Here’s where my NAR stands now, getting better every month. Now standing at 10.76%. I’m hoping I can break through that 11% threshold next month!
Lending Club Strategy
Here’s the basic strategy I’ve been using with Lending Club over the past couple of years.
- Less than $10,000: I believe I’ll still be sticking with mostly loans below $10,000. Lower amounts mean higher likelihood of payback of the loan.
- Zero delinquencies: Again, I may fudge slightly on this one, but I still want it to be very few or zero delinquencies.
- Debt to income ratio below 20-25%: I like to invest in loans where the borrowers have a lower DTI ratio, and preferably have higher incomes. I’ll try to keep this as is.
- Borrower answers to investor questions: Because of privacy and liability concerns you can no longer ask whatever question you want from borrowers, but only ask from a pre-set list of questions. It’s still good enough for me I think, although I’d prefer being able to ask specific questions.
So that’s what I’m doing with my Lending Club portfolio right now, and how I’m investing.

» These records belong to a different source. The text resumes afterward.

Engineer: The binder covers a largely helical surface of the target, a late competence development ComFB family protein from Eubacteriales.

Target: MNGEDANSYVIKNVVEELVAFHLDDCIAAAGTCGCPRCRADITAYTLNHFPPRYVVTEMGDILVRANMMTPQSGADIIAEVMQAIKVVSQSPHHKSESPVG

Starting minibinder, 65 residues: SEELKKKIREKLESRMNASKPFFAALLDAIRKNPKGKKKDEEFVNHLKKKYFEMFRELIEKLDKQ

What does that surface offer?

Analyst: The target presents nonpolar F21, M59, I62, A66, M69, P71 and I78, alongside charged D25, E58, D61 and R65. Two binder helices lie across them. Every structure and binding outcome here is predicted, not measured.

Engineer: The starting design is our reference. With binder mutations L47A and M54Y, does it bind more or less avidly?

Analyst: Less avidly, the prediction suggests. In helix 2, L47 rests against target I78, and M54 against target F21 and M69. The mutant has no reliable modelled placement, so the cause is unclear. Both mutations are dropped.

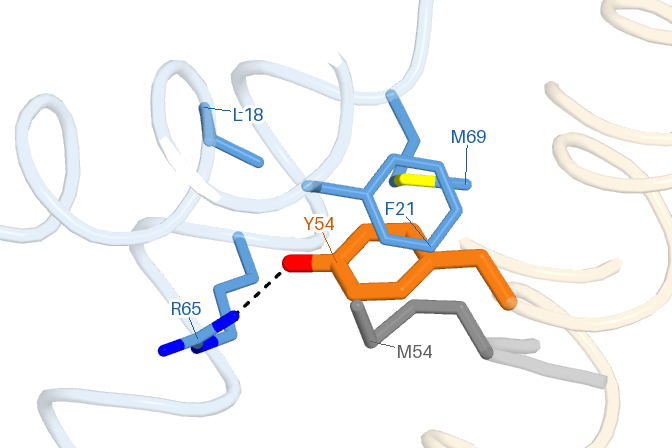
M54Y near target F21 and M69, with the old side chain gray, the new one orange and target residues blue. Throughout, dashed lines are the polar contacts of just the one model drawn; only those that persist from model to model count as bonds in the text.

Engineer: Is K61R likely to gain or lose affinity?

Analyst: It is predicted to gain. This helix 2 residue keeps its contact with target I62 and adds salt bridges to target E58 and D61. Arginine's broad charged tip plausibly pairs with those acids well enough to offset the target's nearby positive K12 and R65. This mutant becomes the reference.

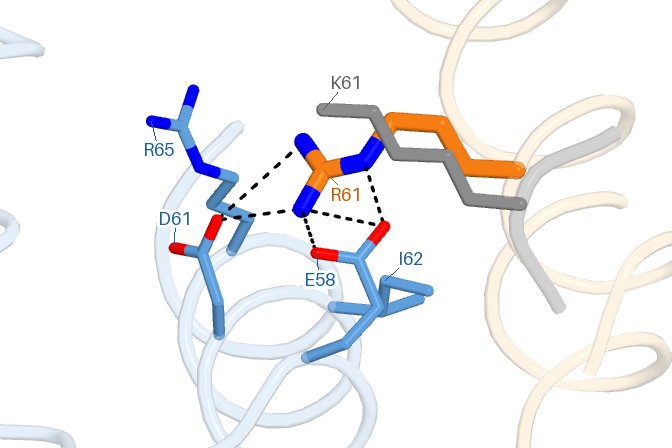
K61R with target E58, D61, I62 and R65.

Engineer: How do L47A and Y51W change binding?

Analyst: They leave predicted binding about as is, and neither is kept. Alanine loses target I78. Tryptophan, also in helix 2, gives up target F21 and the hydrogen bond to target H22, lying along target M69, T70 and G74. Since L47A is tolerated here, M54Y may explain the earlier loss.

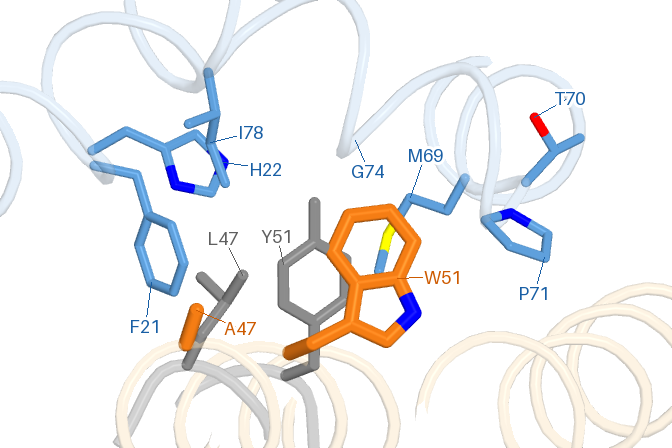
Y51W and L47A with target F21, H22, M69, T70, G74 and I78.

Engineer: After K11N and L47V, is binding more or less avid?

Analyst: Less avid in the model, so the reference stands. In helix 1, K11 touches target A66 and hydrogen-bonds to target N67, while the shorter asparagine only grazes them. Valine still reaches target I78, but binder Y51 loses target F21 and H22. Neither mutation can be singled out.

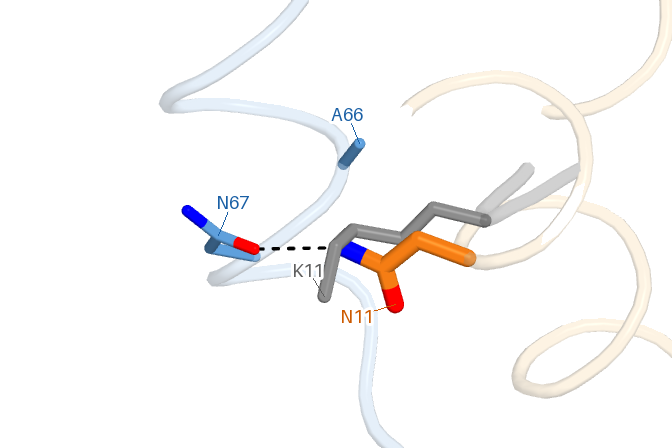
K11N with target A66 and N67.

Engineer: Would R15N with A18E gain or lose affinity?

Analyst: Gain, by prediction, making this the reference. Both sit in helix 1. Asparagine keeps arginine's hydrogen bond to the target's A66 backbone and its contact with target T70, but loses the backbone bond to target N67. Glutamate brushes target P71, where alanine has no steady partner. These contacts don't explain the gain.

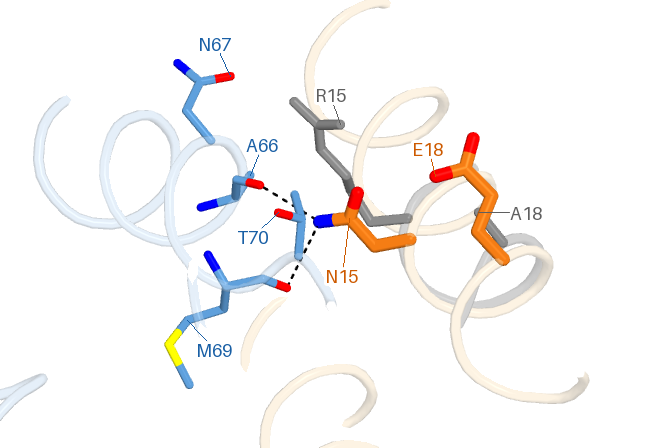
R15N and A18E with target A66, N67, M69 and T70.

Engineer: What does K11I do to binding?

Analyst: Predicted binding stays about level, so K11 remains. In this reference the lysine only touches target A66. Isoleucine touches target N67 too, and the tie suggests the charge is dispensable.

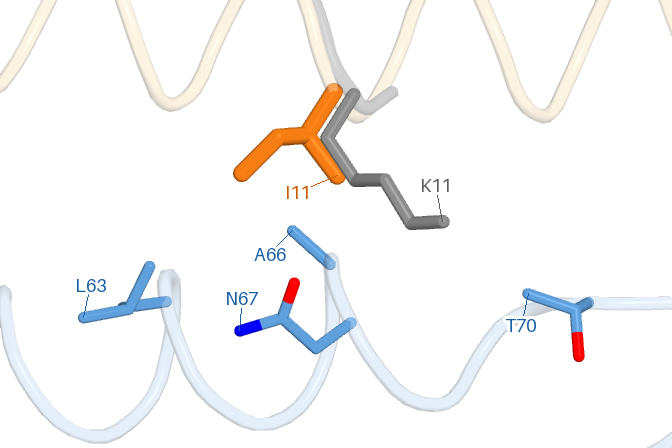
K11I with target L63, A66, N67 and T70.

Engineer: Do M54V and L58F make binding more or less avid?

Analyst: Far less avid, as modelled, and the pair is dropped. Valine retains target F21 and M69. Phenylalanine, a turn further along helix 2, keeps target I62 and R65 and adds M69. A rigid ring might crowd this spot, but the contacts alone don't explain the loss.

Not ready to invest, but looking to consolidate debt or pay off a high interest credit card? You might want to consider borrowing from Lending Club. Check out my post on borrowing from Lending Club.

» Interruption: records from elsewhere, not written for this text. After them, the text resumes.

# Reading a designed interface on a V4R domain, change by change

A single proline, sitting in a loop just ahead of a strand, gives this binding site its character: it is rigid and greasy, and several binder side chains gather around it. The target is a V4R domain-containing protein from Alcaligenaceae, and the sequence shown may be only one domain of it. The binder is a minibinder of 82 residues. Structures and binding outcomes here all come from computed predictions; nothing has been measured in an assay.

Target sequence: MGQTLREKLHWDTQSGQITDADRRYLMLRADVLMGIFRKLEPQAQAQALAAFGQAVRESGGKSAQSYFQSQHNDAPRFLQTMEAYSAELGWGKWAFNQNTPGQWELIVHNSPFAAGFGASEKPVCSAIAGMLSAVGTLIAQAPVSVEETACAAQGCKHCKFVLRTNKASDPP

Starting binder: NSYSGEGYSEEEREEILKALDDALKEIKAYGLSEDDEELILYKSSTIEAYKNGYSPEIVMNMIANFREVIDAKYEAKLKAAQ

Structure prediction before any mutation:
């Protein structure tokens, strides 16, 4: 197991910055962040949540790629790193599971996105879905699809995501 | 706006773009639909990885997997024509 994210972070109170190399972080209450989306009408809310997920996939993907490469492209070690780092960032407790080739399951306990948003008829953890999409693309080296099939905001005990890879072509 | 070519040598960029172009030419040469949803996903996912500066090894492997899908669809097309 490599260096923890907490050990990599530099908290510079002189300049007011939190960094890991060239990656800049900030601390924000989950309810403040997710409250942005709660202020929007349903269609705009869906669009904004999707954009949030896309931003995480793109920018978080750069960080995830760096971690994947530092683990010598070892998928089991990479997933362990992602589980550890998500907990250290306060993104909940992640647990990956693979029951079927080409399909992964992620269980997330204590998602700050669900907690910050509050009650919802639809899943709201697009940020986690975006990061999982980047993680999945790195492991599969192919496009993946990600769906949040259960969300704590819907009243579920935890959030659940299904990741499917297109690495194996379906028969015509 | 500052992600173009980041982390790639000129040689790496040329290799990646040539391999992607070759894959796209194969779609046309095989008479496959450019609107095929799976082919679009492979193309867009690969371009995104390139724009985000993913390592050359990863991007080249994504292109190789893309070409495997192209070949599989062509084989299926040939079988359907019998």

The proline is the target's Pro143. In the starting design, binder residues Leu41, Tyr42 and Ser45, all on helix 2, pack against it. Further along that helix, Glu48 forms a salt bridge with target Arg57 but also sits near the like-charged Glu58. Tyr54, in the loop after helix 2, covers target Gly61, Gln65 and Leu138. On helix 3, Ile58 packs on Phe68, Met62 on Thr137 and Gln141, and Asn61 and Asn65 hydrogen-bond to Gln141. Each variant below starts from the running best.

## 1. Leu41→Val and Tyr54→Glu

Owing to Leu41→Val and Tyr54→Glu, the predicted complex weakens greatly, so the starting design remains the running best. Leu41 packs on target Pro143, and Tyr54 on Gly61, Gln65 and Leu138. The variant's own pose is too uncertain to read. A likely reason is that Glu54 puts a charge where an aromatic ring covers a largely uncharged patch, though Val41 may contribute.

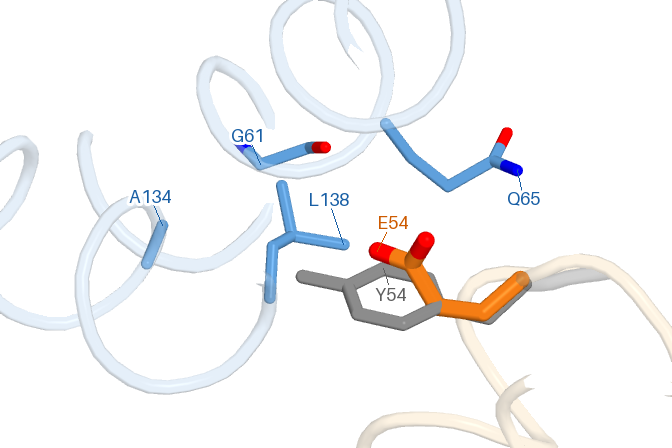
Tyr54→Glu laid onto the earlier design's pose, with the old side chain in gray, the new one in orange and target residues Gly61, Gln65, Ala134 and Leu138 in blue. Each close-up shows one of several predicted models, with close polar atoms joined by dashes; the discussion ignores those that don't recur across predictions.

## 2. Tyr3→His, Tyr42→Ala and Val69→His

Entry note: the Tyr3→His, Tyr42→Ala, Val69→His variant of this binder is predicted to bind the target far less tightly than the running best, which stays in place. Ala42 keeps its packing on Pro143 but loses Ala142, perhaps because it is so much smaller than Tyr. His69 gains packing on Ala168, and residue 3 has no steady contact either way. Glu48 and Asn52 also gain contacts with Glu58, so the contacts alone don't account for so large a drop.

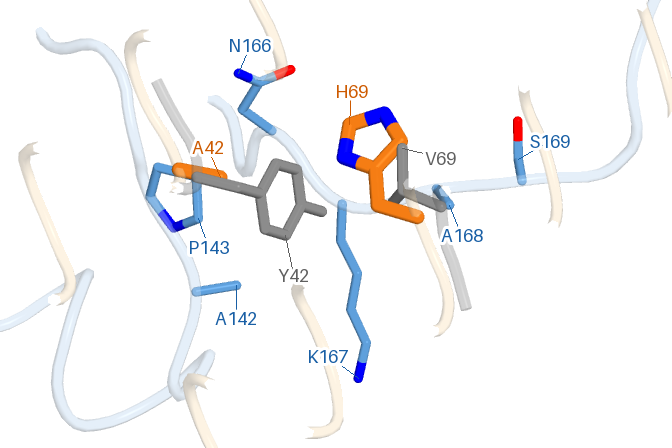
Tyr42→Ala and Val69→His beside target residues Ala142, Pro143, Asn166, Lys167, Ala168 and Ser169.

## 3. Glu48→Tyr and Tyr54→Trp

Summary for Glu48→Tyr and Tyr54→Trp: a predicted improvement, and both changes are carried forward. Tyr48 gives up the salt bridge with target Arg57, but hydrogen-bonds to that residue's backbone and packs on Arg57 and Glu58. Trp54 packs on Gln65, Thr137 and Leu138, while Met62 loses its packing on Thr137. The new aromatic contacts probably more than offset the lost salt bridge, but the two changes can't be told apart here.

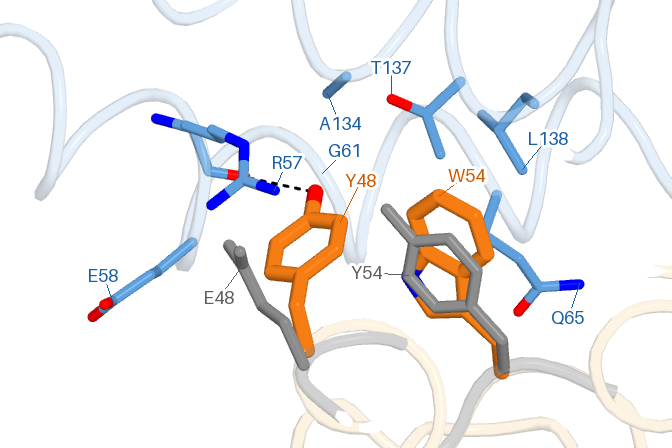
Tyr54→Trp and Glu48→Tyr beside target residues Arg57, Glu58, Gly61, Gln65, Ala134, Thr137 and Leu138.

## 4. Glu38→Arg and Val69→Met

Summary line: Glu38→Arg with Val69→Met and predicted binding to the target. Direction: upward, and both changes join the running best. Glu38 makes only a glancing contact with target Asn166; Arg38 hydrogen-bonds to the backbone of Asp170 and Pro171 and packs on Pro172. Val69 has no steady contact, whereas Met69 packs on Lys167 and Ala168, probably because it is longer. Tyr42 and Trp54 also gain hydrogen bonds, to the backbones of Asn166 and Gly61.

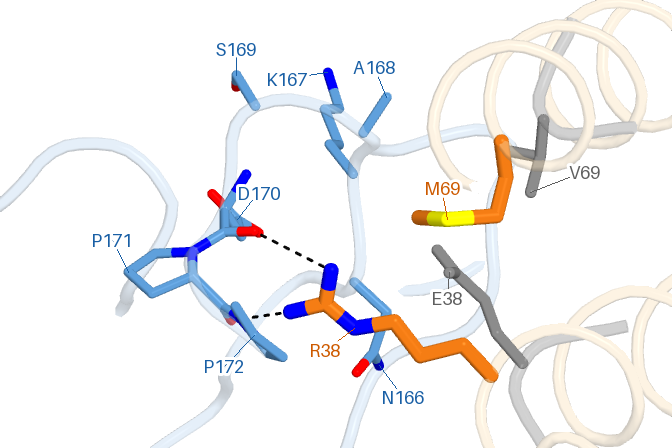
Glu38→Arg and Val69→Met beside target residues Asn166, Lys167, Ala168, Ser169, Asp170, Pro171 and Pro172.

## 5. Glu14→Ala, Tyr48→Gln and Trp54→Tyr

Are you currently investing in Lending Club? How are your returns looking? Tell us in the comments!
Alcoholic Millionaire says
I haven’t used Lending Club, but I’ve been following your results. Once I top out my Roth IRA I may turn to Lending Club to do some investing. It looks promising!
Investor Junkie says
Congrats Peter great work. No defaults yet? Pretty impressive. How many months or years have you been doing this now?
For others interested, I also discuss about Lending Club on my blog and how to get decent returns.
Peter Anderson says
I’ve been doing it for just over 2 years now.. I’ve had 3-4 loans that went late, but thus far all have caught back up on their payments..
Wiseguy says
Looks like I use about the same criteria as you. It’s been working very well for me, too — $2500 invested for six months and no defaults or late payments, even with a higher average risk than your portfolio has (net ~14.5% return).
One thing I’d add is that I give great preference to debt consolidation loans or similar, as that shows me a person is making a smart financial decision. If a D or E grade debt consolidation loan matches my other criteria, I would be fairly eager to invest. On the other end of the spectrum, I’ve seen F grade loans for new motorcycles, swimming pools, and certain elective medical procedures. If you really think you need these things even at 22% interest rates, you should probably reconsider your definition of “need”.
Chris Ehrlich says
Any way of pulling your $$$$ out once you get them in loans? Lets say I am looking to buy a house in a year…or do you need to keep the $$$ in for the term of the loan? If you do take your $$$ out is there a fee?
Sounds like a quality investment & a great business idea.
Peter Anderson says
I haven’t had to do that yet Chris, but I believe the only way to do that would be to sell your notes on the lending club note trading platform. Others who are more knowledgeable about that may be able to chime in.
Erwin says
Loans always work. Unless a recession strikes out of the blue. Oh wait…. :P
Dan B says
Congrats, you’re doing real well. How old would you estimate your average note to be?
One small detail……….you’re currently invested in 92 notes, not 106 as you stated. The 14 notes that were paid off early remain part of your history but are no longer part of your holdings as the notes are at zero balance.